═══ LISTED ENTRIES

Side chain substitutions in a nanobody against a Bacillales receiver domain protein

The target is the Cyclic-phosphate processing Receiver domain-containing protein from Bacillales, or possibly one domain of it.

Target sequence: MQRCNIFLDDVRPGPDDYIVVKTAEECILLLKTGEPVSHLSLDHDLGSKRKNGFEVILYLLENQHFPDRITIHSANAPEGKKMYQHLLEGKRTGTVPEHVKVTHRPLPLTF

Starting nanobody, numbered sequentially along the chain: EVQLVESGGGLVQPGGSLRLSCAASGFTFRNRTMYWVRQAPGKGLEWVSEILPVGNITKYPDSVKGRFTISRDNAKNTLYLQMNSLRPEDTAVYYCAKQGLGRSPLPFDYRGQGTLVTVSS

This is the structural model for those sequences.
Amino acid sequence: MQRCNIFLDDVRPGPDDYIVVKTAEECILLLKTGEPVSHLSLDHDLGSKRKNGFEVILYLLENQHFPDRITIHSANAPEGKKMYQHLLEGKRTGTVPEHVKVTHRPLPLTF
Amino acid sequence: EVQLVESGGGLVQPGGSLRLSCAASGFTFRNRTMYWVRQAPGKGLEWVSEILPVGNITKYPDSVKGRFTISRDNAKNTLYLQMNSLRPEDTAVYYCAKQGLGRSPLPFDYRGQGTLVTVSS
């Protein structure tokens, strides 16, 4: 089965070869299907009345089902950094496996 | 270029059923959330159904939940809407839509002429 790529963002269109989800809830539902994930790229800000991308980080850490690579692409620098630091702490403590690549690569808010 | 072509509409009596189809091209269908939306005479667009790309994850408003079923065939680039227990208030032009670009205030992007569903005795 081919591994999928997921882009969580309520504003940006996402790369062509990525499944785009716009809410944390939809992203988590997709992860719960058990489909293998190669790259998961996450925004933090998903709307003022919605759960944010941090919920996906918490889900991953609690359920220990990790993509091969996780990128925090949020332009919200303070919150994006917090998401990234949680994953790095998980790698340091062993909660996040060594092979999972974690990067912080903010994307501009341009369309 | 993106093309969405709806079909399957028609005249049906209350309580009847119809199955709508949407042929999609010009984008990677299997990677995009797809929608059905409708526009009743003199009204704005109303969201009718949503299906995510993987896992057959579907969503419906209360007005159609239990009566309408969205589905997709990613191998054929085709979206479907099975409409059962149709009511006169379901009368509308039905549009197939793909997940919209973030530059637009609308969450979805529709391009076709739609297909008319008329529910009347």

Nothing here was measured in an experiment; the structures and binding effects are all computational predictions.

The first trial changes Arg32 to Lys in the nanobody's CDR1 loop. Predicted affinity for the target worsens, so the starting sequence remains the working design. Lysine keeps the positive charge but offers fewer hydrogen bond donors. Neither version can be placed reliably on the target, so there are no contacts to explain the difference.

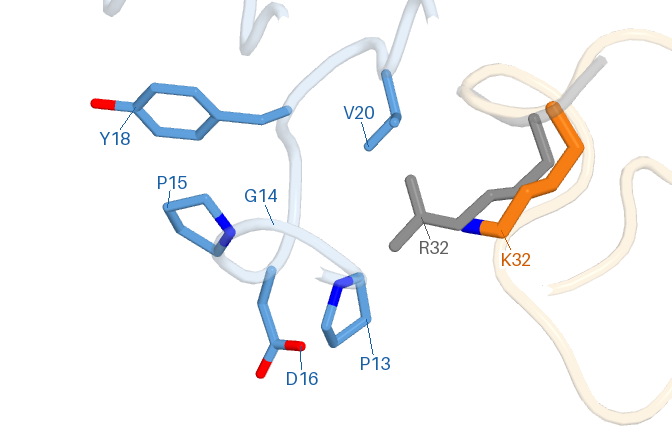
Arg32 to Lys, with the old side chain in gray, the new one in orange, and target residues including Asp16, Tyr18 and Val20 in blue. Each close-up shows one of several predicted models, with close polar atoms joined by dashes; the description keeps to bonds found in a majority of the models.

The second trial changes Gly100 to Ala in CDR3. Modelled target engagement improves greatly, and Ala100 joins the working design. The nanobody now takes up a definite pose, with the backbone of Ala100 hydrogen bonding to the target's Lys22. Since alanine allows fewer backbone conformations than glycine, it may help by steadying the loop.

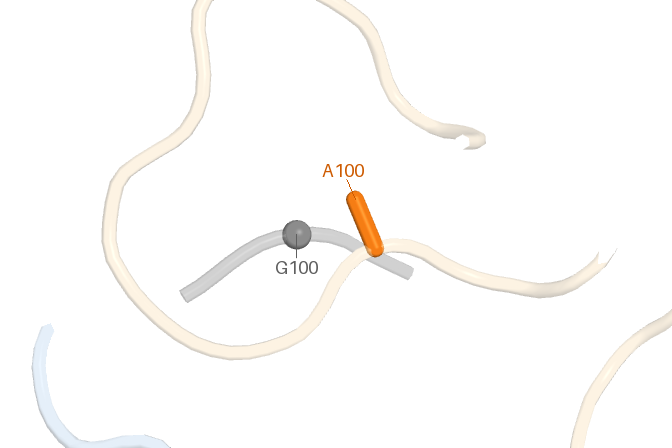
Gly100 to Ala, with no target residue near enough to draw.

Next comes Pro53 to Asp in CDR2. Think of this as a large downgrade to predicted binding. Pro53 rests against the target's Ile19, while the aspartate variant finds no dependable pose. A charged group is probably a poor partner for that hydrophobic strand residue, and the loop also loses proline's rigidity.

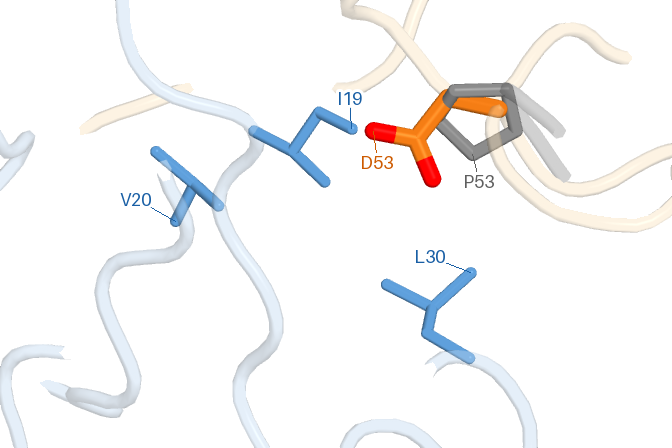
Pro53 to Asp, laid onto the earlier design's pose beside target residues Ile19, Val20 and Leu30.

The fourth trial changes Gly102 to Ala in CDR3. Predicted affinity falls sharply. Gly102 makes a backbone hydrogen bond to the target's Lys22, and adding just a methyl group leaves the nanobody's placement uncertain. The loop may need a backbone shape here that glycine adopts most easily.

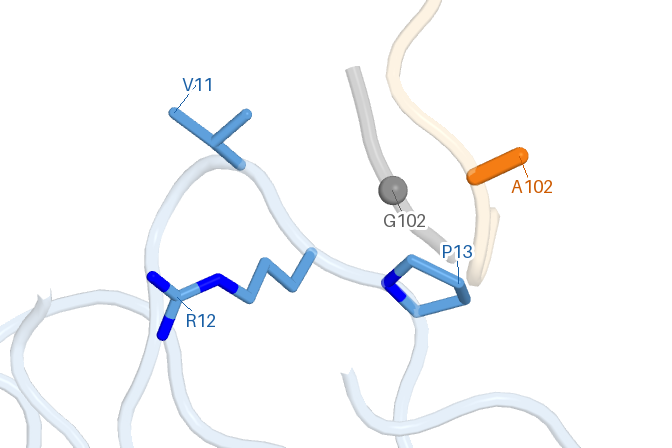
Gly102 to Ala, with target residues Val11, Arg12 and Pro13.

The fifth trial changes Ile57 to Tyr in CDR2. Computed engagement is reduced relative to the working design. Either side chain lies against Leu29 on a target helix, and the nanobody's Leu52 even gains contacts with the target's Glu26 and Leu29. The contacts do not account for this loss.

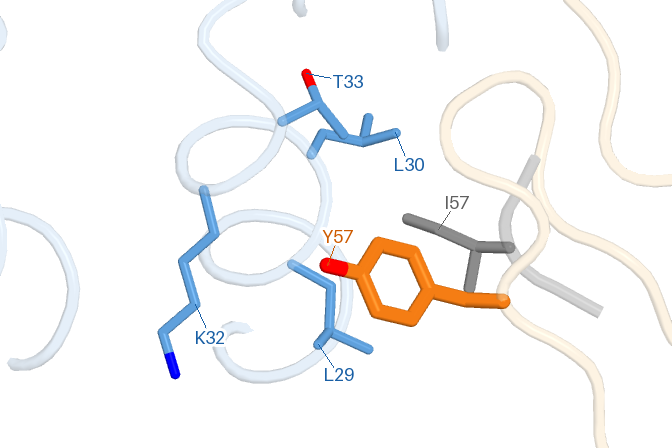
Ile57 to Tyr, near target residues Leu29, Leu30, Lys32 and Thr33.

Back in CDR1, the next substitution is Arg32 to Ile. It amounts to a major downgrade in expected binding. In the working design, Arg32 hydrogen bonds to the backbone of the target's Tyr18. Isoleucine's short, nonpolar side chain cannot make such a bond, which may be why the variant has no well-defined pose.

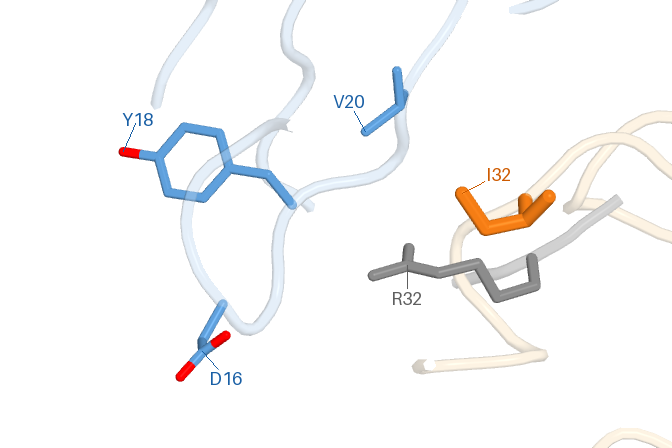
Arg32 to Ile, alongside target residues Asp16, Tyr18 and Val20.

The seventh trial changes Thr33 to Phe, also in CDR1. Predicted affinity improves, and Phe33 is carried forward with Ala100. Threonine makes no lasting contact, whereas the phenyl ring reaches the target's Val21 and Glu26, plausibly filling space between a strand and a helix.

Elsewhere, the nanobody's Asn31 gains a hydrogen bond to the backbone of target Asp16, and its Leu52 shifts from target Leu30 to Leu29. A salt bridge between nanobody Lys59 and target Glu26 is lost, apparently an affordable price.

══════

## REQUIRED ACTION
Repeat every record above exactly, except the pictures.

## REPLY TO THE EXERCISE
Side chain substitutions in a nanobody against a Bacillales receiver domain protein

The target is the Cyclic-phosphate processing Receiver domain-containing protein from Bacillales, or possibly one domain of it.

Target sequence: MQRCNIFLDDVRPGPDDYIVVKTAEECILLLKTGEPVSHLSLDHDLGSKRKNGFEVILYLLENQHFPDRITIHSANAPEGKKMYQHLLEGKRTGTVPEHVKVTHRPLPLTF

Starting nanobody, numbered sequentially along the chain: EVQLVESGGGLVQPGGSLRLSCAASGFTFRNRTMYWVRQAPGKGLEWVSEILPVGNITKYPDSVKGRFTISRDNAKNTLYLQMNSLRPEDTAVYYCAKQGLGRSPLPFDYRGQGTLVTVSS

This is the structural model for those sequences.
Amino acid sequence: MQRCNIFLDDVRPGPDDYIVVKTAEECILLLKTGEPVSHLSLDHDLGSKRKNGFEVILYLLENQHFPDRITIHSANAPEGKKMYQHLLEGKRTGTVPEHVKVTHRPLPLTF
Amino acid sequence: EVQLVESGGGLVQPGGSLRLSCAASGFTFRNRTMYWVRQAPGKGLEWVSEILPVGNITKYPDSVKGRFTISRDNAKNTLYLQMNSLRPEDTAVYYCAKQGLGRSPLPFDYRGQGTLVTVSS
């Protein structure tokens, strides 16, 4: 089965070869299907009345089902950094496996 | 270029059923959330159904939940809407839509002429 790529963002269109989800809830539902994930790229800000991308980080850490690579692409620098630091702490403590690549690569808010 | 072509509409009596189809091209269908939306005479667009790309994850408003079923065939680039227990208030032009670009205030992007569903005795 081919591994999928997921882009969580309520504003940006996402790369062509990525499944785009716009809410944390939809992203988590997709992860719960058990489909293998190669790259998961996450925004933090998903709307003022919605759960944010941090919920996906918490889900991953609690359920220990990790993509091969996780990128925090949020332009919200303070919150994006917090998401990234949680994953790095998980790698340091062993909660996040060594092979999972974690990067912080903010994307501009341009369309 | 993106093309969405709806079909399957028609005249049906209350309580009847119809199955709508949407042929999609010009984008990677299997990677995009797809929608059905409708526009009743003199009204704005109303969201009718949503299906995510993987896992057959579907969503419906209360007005159609239990009566309408969205589905997709990613191998054929085709979206479907099975409409059962149709009511006169379901009368509308039905549009197939793909997940919209973030530059637009609308969450979805529709391009076709739609297909008319008329529910009347």

Nothing here was measured in an experiment; the structures and binding effects are all computational predictions.

The first trial changes Arg32 to Lys in the nanobody's CDR1 loop. Predicted affinity for the target worsens, so the starting sequence remains the working design. Lysine keeps the positive charge but offers fewer hydrogen bond donors. Neither version can be placed reliably on the target, so there are no contacts to explain the difference.

Arg32 to Lys, with the old side chain in gray, the new one in orange, and target residues including Asp16, Tyr18 and Val20 in blue. Each close-up shows one of several predicted models, with close polar atoms joined by dashes; the description keeps to bonds found in a majority of the models.

The second trial changes Gly100 to Ala in CDR3. Modelled target engagement improves greatly, and Ala100 joins the working design. The nanobody now takes up a definite pose, with the backbone of Ala100 hydrogen bonding to the target's Lys22. Since alanine allows fewer backbone conformations than glycine, it may help by steadying the loop.

Gly100 to Ala, with no target residue near enough to draw.

Next comes Pro53 to Asp in CDR2. Think of this as a large downgrade to predicted binding. Pro53 rests against the target's Ile19, while the aspartate variant finds no dependable pose. A charged group is probably a poor partner for that hydrophobic strand residue, and the loop also loses proline's rigidity.

Pro53 to Asp, laid onto the earlier design's pose beside target residues Ile19, Val20 and Leu30.

The fourth trial changes Gly102 to Ala in CDR3. Predicted affinity falls sharply. Gly102 makes a backbone hydrogen bond to the target's Lys22, and adding just a methyl group leaves the nanobody's placement uncertain. The loop may need a backbone shape here that glycine adopts most easily.

Gly102 to Ala, with target residues Val11, Arg12 and Pro13.

The fifth trial changes Ile57 to Tyr in CDR2. Computed engagement is reduced relative to the working design. Either side chain lies against Leu29 on a target helix, and the nanobody's Leu52 even gains contacts with the target's Glu26 and Leu29. The contacts do not account for this loss.

Ile57 to Tyr, near target residues Leu29, Leu30, Lys32 and Thr33.

Back in CDR1, the next substitution is Arg32 to Ile. It amounts to a major downgrade in expected binding. In the working design, Arg32 hydrogen bonds to the backbone of the target's Tyr18. Isoleucine's short, nonpolar side chain cannot make such a bond, which may be why the variant has no well-defined pose.

Arg32 to Ile, alongside target residues Asp16, Tyr18 and Val20.

The seventh trial changes Thr33 to Phe, also in CDR1. Predicted affinity improves, and Phe33 is carried forward with Ala100. Threonine makes no lasting contact, whereas the phenyl ring reaches the target's Val21 and Glu26, plausibly filling space between a strand and a helix.

Elsewhere, the nanobody's Asn31 gains a hydrogen bond to the backbone of target Asp16, and its Leu52 shifts from target Leu30 to Leu29. A salt bridge between nanobody Lys59 and target Glu26 is lost, apparently an affordable price.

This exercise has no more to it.